[What the task requires]
Would you please return the lines of the entries below starting at the line that has "Numbering runs sequentially" and ending at the line that has "## Trial 1: light-chain 91 and 93", both included, exactly as they are?

[Records to process]
============================================================
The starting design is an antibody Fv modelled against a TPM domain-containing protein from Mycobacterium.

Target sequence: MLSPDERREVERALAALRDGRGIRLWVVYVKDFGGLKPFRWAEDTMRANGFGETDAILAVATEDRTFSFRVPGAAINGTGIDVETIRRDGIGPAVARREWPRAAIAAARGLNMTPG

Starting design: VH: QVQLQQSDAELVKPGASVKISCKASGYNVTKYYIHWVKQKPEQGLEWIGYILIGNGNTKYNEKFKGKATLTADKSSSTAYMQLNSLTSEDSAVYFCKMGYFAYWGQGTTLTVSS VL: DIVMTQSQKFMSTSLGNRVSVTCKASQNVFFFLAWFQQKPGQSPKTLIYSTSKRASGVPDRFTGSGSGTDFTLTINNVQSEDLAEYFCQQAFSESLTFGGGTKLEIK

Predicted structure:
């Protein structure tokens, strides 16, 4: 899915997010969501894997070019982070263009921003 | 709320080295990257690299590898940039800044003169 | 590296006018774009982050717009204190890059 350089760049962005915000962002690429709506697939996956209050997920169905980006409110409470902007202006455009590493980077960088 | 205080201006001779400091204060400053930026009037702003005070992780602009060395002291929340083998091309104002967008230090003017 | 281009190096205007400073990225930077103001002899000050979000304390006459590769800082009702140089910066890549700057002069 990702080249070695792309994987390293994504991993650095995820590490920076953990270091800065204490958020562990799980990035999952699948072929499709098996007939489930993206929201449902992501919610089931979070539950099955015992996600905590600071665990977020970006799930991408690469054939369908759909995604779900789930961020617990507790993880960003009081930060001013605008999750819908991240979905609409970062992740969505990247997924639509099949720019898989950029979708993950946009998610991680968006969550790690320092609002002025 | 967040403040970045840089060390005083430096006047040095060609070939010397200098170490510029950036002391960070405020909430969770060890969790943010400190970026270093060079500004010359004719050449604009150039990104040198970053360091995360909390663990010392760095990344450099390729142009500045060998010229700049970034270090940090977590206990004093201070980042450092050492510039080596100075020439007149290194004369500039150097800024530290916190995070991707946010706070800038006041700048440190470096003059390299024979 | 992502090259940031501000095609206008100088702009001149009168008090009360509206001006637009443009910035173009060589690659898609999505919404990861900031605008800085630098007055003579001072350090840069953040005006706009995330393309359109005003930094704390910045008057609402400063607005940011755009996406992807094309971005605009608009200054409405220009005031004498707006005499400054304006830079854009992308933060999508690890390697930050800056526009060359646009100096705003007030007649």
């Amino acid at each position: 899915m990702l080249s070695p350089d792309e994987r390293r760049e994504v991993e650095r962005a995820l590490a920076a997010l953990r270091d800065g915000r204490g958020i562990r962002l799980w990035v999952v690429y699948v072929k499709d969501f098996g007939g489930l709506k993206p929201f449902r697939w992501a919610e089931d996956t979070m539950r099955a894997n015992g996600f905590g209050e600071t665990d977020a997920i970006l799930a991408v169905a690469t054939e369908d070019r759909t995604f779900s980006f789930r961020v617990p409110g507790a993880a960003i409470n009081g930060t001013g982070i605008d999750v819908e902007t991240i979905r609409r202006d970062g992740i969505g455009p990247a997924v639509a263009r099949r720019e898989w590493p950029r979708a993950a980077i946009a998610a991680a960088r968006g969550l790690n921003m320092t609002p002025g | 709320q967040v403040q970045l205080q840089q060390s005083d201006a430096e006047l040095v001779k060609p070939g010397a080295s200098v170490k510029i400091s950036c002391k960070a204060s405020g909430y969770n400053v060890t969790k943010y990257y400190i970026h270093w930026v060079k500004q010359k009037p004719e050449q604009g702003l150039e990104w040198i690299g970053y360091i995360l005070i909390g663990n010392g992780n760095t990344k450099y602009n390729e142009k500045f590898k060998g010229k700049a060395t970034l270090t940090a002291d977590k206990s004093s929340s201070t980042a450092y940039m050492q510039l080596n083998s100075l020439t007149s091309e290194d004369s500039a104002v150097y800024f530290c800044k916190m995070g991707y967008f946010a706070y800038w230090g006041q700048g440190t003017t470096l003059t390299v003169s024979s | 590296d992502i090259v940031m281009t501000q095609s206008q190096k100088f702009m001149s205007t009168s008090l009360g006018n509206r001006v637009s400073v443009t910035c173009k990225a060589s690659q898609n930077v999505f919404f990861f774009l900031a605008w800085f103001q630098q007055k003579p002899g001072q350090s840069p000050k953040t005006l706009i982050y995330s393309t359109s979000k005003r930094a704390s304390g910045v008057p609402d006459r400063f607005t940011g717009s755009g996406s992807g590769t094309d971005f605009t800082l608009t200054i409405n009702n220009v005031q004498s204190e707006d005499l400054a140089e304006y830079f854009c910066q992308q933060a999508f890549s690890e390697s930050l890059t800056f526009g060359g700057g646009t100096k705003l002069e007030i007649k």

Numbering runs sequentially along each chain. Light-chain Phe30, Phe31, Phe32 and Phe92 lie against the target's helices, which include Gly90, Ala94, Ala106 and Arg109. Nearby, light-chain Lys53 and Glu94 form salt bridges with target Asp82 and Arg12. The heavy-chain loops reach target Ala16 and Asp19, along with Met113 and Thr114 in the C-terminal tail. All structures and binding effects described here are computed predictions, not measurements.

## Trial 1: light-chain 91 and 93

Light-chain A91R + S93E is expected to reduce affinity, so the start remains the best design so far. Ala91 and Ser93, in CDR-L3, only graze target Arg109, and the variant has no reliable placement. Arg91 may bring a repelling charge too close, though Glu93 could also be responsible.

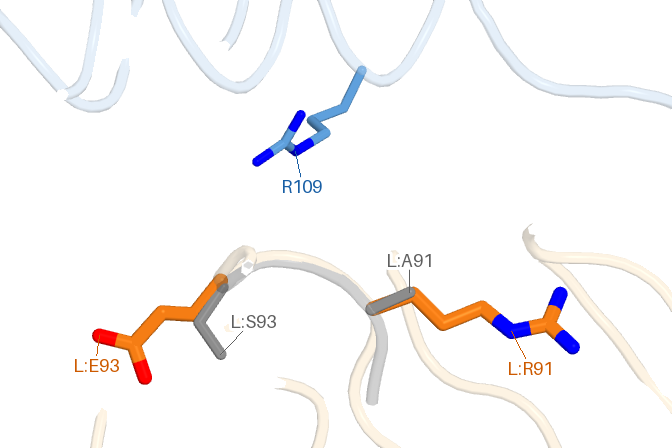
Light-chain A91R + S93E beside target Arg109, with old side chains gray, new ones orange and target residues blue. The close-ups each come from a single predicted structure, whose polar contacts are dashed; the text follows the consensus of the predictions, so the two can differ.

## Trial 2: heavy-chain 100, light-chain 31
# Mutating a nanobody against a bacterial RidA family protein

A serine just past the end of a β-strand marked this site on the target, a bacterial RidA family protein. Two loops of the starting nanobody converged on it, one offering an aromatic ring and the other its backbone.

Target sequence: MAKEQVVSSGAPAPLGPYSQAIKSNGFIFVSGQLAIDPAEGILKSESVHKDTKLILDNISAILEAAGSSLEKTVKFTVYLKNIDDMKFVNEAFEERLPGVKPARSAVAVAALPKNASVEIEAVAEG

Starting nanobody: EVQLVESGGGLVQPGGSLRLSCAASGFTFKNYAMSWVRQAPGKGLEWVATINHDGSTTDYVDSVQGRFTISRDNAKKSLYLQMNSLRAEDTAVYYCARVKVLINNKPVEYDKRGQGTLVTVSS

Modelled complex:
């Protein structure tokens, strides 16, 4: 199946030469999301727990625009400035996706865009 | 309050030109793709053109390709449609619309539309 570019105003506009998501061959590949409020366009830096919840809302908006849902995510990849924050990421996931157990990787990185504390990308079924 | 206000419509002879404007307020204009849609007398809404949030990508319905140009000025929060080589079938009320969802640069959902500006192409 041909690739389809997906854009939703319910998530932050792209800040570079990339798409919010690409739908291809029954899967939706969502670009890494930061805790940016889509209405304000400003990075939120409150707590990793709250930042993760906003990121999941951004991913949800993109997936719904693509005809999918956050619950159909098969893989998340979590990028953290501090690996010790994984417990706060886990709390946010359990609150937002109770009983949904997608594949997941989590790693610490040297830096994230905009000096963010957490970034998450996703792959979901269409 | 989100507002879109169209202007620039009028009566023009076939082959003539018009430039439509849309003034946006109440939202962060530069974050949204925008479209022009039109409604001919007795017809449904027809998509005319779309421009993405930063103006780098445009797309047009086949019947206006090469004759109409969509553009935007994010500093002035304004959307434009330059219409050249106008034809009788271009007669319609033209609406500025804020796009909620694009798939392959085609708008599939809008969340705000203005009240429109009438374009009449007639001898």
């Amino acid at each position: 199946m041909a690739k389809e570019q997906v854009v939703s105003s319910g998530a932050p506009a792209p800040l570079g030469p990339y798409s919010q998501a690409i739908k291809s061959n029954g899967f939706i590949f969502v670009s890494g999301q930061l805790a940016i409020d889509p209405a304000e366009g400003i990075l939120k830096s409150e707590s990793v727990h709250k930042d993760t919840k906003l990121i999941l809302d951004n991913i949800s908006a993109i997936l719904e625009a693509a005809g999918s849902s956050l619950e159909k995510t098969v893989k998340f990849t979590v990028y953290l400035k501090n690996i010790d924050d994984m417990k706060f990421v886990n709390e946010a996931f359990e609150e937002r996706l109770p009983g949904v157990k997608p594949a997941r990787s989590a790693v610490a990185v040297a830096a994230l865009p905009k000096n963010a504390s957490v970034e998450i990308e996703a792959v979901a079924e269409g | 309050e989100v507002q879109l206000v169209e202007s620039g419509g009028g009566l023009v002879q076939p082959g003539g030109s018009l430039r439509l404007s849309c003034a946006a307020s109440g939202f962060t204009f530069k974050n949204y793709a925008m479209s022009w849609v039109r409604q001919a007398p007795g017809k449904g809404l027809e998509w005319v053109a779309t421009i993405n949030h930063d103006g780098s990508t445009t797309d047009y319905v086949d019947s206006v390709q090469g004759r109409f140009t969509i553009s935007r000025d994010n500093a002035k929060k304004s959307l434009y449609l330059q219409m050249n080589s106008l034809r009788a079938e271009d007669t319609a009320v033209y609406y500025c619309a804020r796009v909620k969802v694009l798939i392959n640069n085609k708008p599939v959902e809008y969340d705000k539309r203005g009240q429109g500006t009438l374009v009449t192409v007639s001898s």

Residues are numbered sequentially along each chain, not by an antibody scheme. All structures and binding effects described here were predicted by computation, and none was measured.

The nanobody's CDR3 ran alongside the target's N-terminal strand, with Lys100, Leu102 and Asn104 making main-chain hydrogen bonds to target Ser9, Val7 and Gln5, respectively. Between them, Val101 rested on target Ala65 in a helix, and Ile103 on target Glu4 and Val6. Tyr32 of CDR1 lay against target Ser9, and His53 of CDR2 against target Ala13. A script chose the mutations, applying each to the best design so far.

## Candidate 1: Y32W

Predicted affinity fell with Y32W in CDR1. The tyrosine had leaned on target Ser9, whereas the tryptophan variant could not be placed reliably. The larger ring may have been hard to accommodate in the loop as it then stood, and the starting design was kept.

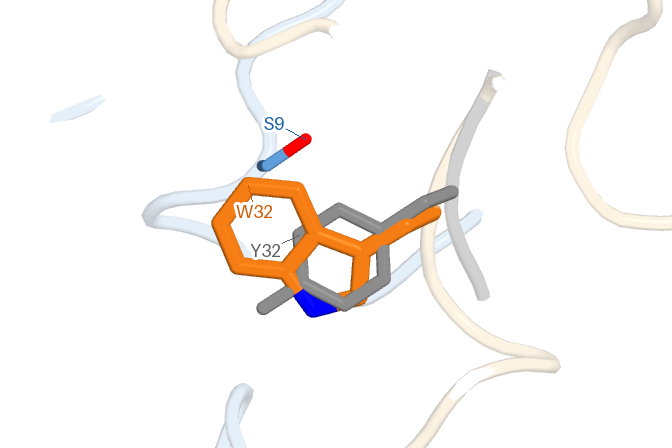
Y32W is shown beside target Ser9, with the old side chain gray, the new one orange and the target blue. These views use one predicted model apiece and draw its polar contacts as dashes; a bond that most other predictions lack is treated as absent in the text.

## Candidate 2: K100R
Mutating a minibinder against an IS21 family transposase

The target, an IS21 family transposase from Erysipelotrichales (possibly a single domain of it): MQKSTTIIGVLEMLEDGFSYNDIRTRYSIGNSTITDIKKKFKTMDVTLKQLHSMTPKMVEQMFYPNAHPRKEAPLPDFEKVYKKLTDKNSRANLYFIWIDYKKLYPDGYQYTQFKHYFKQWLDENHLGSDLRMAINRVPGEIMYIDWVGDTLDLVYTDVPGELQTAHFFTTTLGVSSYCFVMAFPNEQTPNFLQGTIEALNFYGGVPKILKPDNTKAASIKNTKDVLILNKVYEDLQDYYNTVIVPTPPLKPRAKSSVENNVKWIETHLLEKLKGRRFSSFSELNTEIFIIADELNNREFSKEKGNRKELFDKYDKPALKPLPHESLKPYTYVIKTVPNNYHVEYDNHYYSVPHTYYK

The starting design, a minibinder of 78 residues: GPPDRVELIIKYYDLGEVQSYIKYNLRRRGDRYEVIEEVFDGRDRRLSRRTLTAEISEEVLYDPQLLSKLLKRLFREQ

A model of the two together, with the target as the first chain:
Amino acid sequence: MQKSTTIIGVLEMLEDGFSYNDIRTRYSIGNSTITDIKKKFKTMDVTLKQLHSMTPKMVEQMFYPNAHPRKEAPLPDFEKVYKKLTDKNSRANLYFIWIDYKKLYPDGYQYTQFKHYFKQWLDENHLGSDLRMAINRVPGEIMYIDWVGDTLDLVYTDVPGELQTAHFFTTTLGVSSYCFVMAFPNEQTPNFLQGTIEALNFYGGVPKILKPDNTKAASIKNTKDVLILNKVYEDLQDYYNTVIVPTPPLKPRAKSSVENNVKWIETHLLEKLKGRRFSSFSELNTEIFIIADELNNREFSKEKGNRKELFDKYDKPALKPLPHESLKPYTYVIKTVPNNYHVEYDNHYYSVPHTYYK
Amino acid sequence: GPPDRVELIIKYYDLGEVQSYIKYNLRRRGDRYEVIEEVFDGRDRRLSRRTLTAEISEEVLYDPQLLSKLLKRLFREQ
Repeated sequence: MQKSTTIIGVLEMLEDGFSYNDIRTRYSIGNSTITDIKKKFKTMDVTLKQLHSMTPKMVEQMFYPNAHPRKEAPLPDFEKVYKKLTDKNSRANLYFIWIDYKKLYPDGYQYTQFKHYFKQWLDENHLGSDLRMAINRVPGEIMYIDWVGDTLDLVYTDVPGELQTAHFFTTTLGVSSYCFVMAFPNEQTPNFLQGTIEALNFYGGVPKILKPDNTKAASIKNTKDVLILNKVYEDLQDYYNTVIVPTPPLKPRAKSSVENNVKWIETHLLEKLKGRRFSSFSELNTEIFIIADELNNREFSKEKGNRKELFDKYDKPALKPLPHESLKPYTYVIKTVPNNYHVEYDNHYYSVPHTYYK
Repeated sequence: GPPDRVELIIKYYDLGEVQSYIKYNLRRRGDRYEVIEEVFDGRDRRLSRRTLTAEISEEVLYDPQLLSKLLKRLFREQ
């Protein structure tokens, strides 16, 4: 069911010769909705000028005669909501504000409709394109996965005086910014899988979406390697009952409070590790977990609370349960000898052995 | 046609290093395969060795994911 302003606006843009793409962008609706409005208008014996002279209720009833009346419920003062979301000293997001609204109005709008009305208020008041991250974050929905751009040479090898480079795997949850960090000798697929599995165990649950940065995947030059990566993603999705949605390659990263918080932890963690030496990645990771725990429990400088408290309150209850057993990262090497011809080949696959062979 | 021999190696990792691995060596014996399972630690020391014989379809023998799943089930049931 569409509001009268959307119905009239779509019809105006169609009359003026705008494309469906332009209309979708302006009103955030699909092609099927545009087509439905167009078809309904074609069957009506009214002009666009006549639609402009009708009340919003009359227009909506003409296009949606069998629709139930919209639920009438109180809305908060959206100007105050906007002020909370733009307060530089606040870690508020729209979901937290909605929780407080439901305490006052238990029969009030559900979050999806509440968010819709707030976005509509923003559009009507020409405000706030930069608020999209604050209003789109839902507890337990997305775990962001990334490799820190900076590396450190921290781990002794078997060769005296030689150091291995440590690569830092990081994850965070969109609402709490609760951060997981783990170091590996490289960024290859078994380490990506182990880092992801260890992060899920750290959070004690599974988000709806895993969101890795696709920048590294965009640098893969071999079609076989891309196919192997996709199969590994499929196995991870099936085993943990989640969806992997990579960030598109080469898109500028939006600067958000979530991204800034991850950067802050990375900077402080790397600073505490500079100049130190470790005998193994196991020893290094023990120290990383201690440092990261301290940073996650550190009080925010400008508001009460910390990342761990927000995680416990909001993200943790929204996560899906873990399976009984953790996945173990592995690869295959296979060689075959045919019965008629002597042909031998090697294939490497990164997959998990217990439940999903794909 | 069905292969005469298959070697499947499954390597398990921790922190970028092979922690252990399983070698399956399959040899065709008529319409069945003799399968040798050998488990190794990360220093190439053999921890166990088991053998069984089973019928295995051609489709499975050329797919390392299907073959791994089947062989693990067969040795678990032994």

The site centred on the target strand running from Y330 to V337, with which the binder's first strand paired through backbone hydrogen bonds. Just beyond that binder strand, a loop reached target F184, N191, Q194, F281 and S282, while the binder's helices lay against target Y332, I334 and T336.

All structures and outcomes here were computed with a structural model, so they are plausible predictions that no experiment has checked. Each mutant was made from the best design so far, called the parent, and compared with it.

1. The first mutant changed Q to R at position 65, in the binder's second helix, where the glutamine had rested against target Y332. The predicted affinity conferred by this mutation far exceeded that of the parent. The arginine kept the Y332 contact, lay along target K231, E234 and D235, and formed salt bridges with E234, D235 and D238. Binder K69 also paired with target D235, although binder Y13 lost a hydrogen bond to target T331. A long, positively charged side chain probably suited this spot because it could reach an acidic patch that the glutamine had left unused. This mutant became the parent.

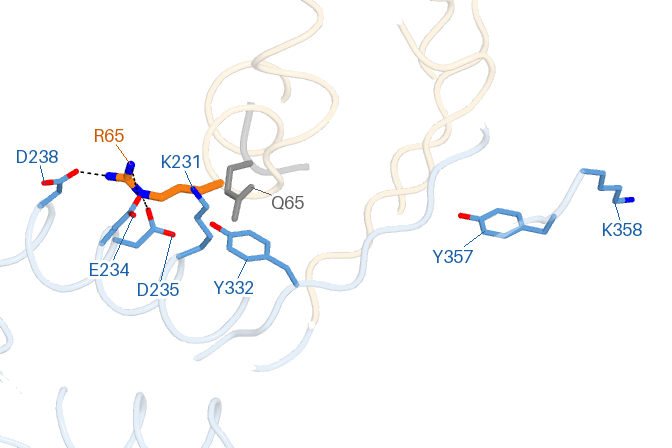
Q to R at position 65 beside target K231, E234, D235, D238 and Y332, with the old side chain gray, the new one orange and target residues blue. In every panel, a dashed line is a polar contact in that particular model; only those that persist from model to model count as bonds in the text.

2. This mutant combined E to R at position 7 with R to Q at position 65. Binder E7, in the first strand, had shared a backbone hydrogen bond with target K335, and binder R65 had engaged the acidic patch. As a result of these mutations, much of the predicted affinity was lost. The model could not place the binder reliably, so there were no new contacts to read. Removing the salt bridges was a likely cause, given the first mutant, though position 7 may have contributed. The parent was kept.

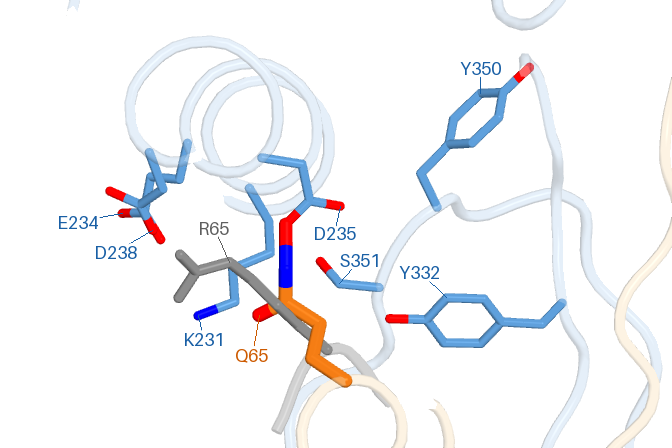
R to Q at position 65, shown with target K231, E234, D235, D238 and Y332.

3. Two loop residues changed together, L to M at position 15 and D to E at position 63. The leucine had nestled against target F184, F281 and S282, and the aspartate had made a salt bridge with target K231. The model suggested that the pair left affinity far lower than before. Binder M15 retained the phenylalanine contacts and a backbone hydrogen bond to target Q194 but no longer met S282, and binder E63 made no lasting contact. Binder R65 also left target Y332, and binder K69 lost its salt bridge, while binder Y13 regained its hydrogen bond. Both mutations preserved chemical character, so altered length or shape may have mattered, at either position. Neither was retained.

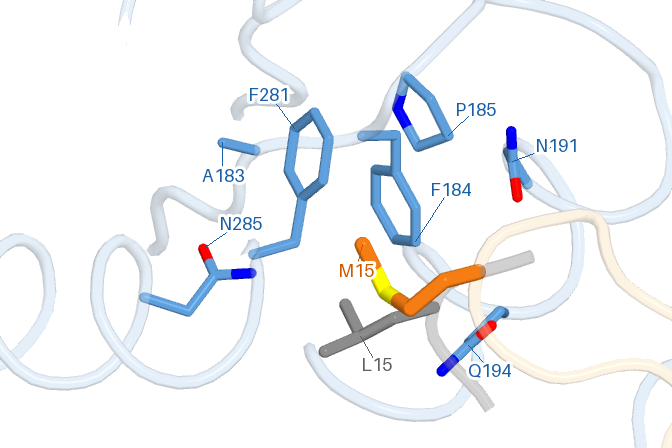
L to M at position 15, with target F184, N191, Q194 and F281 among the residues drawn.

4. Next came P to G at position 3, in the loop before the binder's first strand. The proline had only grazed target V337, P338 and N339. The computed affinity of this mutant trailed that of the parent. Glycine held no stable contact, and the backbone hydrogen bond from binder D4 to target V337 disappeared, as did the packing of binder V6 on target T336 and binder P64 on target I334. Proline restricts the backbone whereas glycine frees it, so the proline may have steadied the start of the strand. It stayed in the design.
============================================================
[Exercise solution]
Numbering runs sequentially along each chain. Light-chain Phe30, Phe31, Phe32 and Phe92 lie against the target's helices, which include Gly90, Ala94, Ala106 and Arg109. Nearby, light-chain Lys53 and Glu94 form salt bridges with target Asp82 and Arg12. The heavy-chain loops reach target Ala16 and Asp19, along with Met113 and Thr114 in the C-terminal tail. All structures and binding effects described here are computed predictions, not measurements.

## Trial 1: light-chain 91 and 93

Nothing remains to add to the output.